[How to complete this task]: Output the data below line for line, exactly, up to and including the line where "Structure prediction before" appears.

[Source records]:

--*--

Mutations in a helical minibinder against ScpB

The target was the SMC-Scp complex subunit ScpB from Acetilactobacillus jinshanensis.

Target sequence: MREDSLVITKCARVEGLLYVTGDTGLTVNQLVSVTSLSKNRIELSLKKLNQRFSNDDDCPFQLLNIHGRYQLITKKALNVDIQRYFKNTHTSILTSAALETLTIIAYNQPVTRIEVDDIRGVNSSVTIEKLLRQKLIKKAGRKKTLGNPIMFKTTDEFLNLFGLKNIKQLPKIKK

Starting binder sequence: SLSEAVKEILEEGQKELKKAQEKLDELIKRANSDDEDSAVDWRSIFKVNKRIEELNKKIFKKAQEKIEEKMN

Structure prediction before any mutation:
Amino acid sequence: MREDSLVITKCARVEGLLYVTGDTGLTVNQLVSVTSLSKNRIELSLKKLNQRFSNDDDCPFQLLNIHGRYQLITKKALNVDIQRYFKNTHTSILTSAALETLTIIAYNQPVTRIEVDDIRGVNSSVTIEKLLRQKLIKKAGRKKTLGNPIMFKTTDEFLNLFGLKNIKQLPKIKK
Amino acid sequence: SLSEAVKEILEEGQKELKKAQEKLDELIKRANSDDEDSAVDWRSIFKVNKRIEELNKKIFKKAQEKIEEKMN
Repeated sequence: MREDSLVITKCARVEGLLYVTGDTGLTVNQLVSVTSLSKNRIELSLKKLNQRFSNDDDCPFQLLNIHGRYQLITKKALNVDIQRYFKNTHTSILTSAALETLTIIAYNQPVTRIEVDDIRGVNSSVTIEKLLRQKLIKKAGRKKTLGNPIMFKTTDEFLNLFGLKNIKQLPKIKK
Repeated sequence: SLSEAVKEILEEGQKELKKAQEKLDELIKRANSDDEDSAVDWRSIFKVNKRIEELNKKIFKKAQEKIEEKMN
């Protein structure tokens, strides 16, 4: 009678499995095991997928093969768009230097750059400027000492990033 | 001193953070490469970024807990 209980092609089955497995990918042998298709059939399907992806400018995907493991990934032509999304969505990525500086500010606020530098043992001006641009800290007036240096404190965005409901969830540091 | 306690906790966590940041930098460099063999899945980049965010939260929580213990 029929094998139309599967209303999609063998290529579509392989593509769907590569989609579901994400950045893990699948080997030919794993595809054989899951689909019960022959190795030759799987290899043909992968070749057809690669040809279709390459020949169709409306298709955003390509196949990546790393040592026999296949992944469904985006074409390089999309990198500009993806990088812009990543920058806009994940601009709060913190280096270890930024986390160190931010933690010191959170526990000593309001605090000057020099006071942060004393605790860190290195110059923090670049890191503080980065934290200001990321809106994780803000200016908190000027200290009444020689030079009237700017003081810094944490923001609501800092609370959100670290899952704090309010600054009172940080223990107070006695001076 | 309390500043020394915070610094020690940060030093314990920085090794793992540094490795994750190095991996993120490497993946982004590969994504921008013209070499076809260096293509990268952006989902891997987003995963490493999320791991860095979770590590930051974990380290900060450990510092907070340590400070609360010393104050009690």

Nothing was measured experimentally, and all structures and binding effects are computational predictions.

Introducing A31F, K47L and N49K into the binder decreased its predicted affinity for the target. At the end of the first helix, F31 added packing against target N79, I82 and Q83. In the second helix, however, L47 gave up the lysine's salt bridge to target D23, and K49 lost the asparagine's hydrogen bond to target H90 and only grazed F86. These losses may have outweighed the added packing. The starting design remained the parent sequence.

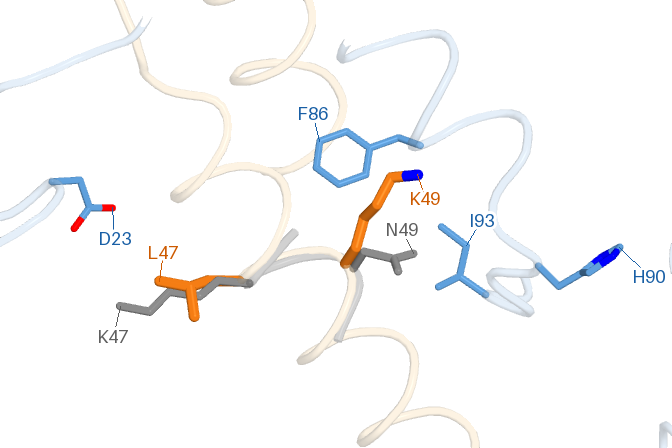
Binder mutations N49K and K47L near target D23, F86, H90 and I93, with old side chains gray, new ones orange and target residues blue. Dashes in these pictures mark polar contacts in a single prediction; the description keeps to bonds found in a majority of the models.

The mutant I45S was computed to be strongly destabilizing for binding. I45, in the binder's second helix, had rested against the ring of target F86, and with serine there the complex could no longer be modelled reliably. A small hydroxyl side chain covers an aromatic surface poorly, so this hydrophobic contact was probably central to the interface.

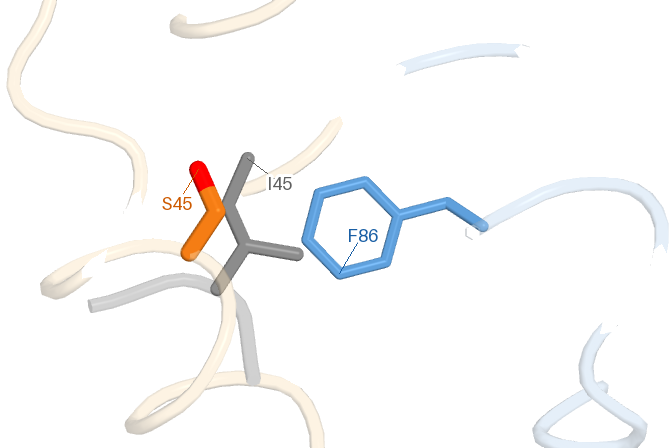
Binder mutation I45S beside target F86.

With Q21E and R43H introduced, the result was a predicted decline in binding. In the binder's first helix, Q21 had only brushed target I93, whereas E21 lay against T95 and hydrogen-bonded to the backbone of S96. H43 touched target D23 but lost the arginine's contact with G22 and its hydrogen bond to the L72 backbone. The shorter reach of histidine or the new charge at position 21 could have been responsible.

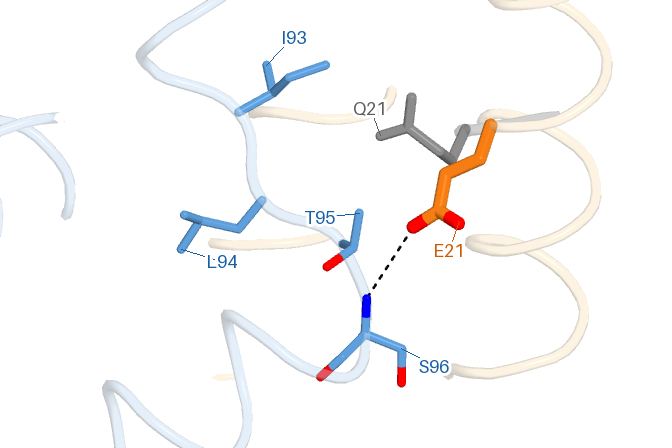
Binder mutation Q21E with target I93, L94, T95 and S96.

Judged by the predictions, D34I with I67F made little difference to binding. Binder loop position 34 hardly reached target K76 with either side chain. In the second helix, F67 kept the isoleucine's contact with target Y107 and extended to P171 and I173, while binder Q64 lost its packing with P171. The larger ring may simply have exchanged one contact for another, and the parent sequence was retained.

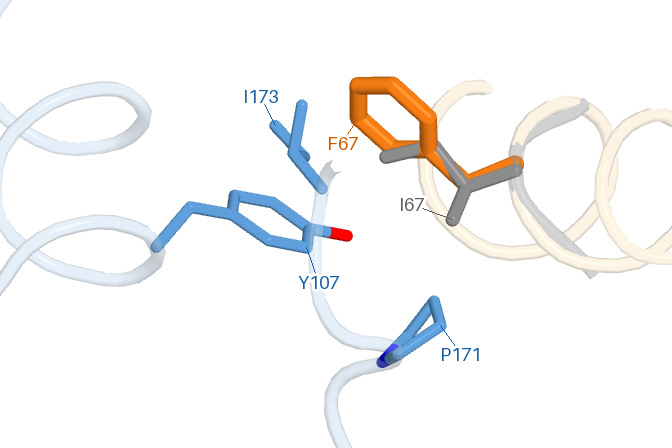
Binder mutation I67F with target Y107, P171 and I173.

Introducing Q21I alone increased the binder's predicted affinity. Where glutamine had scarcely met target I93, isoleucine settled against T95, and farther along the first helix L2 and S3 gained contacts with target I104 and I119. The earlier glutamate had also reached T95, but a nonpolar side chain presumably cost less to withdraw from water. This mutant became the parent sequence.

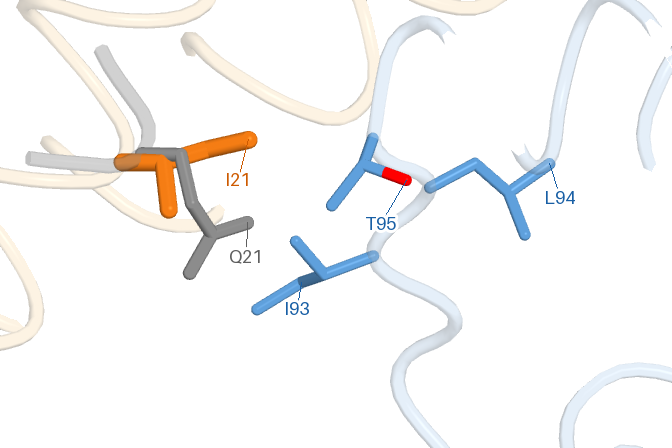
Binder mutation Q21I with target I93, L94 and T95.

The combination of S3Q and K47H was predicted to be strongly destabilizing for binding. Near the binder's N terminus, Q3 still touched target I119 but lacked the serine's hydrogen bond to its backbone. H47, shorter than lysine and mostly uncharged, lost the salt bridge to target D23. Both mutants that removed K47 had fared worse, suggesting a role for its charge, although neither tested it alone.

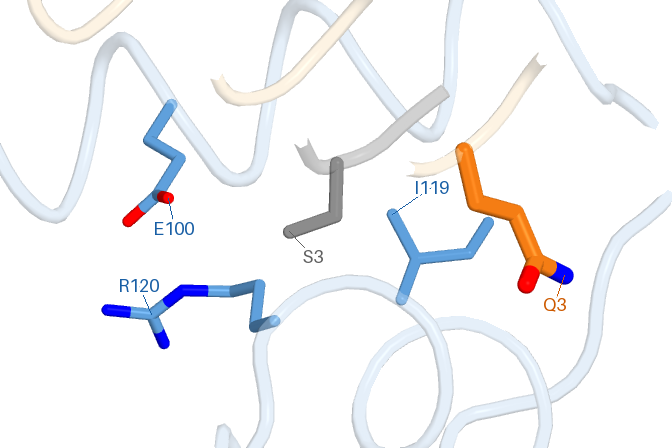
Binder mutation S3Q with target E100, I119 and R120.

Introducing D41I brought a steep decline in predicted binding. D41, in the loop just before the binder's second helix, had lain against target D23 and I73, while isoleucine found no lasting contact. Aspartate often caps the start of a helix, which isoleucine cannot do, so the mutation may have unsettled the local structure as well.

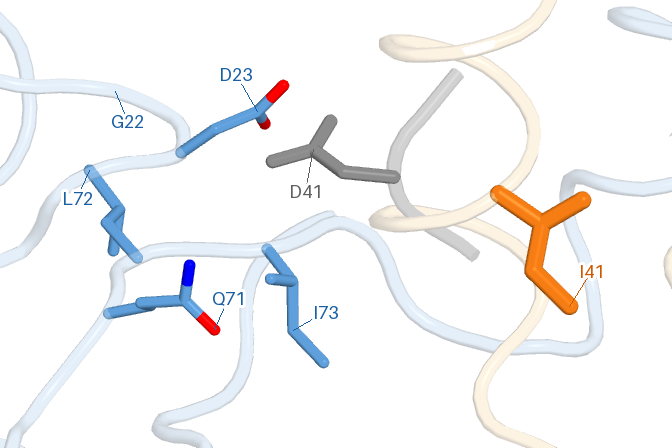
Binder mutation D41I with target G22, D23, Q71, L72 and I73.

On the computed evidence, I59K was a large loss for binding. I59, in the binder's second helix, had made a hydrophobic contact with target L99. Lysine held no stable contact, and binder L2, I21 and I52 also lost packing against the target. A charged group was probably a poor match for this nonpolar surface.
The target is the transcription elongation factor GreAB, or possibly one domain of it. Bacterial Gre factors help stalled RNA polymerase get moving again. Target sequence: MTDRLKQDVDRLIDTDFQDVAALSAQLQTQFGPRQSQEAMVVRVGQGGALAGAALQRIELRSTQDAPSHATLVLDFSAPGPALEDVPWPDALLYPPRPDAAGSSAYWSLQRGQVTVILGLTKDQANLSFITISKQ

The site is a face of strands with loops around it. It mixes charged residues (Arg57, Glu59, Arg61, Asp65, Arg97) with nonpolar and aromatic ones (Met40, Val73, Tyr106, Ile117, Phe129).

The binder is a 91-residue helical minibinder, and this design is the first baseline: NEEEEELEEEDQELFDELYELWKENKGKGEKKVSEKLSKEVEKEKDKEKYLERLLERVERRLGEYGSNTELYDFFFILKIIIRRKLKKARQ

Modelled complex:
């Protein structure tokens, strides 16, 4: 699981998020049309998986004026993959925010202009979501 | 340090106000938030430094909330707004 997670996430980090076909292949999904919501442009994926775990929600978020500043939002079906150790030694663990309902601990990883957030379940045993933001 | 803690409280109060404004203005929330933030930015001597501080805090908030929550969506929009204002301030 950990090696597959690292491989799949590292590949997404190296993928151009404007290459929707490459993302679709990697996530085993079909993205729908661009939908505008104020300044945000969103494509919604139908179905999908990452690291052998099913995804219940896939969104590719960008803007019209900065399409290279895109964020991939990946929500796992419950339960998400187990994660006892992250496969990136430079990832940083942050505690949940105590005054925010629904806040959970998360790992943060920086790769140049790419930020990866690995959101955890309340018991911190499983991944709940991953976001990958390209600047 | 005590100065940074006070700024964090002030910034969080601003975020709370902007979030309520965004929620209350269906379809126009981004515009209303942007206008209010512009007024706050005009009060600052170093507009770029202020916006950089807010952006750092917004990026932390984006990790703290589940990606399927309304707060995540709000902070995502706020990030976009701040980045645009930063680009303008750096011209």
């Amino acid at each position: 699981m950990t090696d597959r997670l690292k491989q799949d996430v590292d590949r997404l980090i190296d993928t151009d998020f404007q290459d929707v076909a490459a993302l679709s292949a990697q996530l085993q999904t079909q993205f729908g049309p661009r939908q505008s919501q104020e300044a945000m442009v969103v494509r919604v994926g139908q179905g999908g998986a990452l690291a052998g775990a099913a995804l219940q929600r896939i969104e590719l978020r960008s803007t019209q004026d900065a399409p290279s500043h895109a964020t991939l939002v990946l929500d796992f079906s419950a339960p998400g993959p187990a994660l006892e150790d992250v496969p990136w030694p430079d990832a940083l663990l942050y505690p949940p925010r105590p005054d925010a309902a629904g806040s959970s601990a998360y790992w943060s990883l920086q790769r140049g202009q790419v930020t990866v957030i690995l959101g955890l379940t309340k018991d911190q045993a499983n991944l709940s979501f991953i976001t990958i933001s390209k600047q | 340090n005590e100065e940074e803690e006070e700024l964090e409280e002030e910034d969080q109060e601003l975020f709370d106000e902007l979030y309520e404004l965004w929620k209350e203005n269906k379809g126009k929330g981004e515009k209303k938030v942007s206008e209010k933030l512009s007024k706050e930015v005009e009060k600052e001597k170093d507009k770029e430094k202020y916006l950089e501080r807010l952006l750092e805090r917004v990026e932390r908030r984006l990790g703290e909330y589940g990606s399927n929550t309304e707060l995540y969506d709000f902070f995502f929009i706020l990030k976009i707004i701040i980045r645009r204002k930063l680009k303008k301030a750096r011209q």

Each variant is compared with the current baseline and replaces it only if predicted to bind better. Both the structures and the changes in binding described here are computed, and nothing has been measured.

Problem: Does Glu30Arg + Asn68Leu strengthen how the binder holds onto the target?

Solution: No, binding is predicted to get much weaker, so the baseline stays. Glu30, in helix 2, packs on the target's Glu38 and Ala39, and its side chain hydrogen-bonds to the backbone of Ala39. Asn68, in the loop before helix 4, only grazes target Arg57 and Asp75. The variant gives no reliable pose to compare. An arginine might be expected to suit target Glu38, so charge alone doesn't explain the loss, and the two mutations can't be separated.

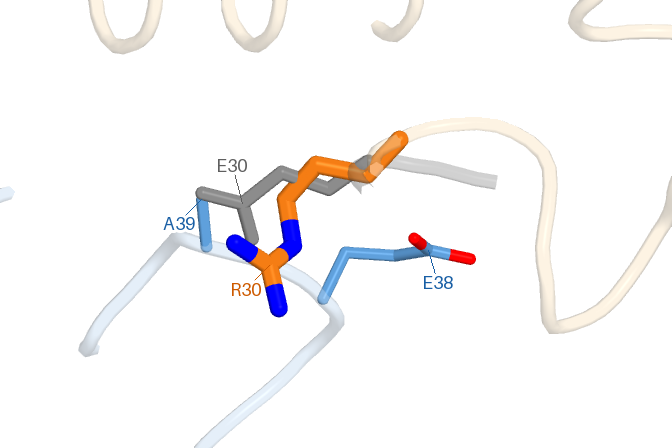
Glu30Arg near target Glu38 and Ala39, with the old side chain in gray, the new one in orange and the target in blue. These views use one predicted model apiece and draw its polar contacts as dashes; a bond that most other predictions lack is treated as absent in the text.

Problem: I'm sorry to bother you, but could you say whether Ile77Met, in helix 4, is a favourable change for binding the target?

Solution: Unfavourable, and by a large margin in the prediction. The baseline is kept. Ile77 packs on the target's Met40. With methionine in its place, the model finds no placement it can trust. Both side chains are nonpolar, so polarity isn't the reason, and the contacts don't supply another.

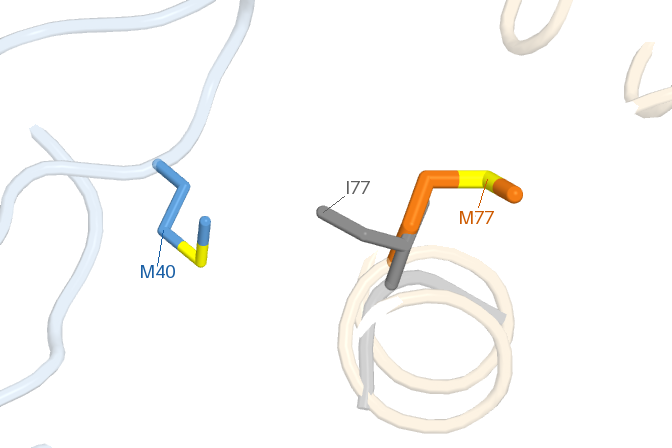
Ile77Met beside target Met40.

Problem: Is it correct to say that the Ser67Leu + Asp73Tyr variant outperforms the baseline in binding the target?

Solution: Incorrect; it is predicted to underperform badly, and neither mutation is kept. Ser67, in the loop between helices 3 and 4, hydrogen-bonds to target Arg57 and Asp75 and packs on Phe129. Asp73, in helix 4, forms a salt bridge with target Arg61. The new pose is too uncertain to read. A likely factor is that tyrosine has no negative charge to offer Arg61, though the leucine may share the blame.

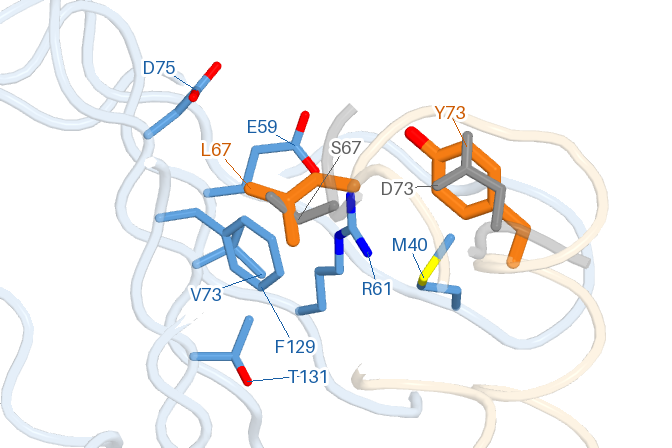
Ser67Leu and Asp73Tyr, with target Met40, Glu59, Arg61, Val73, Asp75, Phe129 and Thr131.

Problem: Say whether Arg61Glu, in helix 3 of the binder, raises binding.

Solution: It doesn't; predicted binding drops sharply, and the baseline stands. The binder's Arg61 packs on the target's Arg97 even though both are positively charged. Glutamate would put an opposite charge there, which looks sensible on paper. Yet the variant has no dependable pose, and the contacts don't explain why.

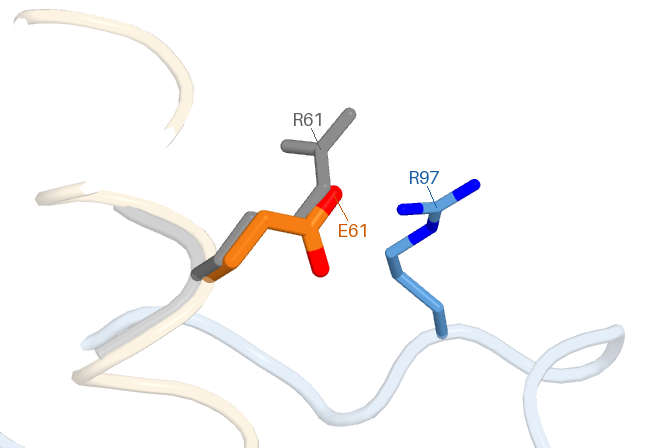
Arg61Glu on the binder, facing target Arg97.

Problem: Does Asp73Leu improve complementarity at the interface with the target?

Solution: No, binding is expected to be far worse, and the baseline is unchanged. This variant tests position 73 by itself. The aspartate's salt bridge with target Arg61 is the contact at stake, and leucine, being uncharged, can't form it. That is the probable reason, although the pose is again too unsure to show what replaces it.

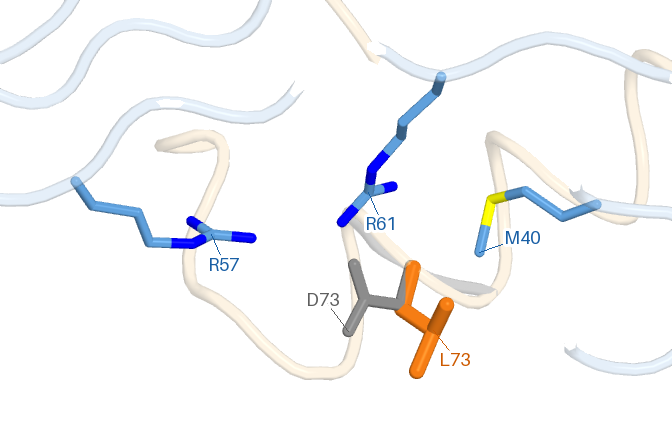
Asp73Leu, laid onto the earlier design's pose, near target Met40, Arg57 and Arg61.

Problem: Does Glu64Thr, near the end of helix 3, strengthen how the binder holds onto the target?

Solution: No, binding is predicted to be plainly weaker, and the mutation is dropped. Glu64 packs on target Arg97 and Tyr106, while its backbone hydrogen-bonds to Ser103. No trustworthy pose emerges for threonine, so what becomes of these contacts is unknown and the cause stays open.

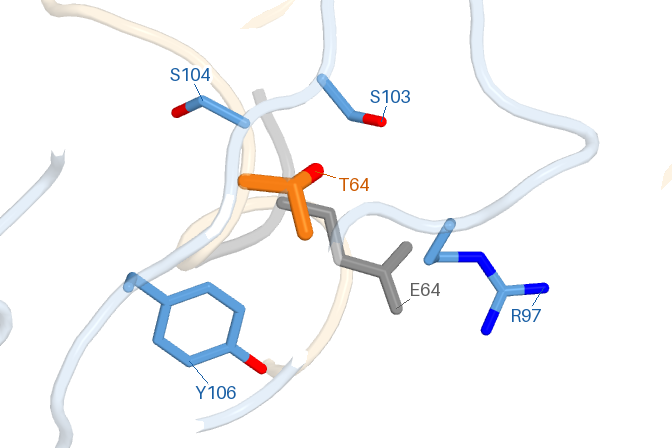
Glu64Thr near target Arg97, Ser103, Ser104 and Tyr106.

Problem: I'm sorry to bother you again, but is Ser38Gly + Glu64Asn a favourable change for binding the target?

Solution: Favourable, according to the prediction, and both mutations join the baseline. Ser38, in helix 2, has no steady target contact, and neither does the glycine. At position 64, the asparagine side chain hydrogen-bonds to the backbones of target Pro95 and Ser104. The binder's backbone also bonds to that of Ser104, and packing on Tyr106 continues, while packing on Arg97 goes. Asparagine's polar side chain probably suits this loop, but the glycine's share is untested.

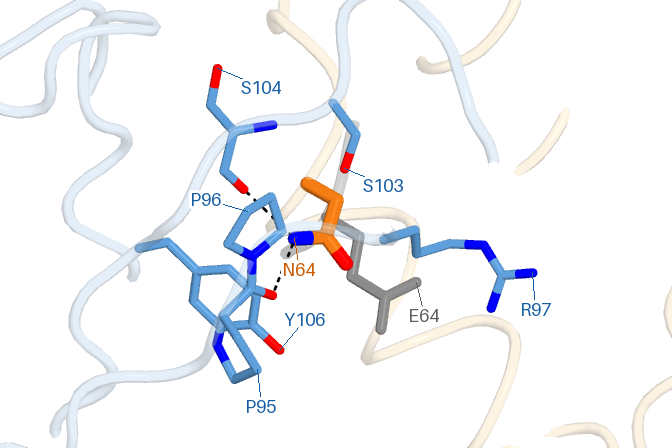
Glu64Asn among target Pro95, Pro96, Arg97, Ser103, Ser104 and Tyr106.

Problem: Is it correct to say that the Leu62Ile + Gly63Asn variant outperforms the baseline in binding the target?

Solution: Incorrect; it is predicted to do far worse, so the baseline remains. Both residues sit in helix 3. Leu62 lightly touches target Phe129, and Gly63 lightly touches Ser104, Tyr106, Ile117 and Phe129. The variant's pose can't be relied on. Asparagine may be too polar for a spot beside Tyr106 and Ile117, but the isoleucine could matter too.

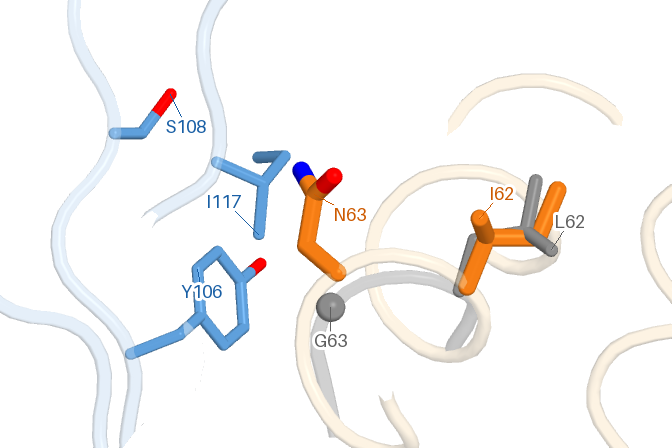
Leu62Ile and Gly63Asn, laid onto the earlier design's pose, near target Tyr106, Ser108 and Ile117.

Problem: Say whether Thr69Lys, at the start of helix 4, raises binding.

--*--

[Answer below]:
Mutations in a helical minibinder against ScpB

The target was the SMC-Scp complex subunit ScpB from Acetilactobacillus jinshanensis.

Target sequence: MREDSLVITKCARVEGLLYVTGDTGLTVNQLVSVTSLSKNRIELSLKKLNQRFSNDDDCPFQLLNIHGRYQLITKKALNVDIQRYFKNTHTSILTSAALETLTIIAYNQPVTRIEVDDIRGVNSSVTIEKLLRQKLIKKAGRKKTLGNPIMFKTTDEFLNLFGLKNIKQLPKIKK

Starting binder sequence: SLSEAVKEILEEGQKELKKAQEKLDELIKRANSDDEDSAVDWRSIFKVNKRIEELNKKIFKKAQEKIEEKMN

Structure prediction before any mutation:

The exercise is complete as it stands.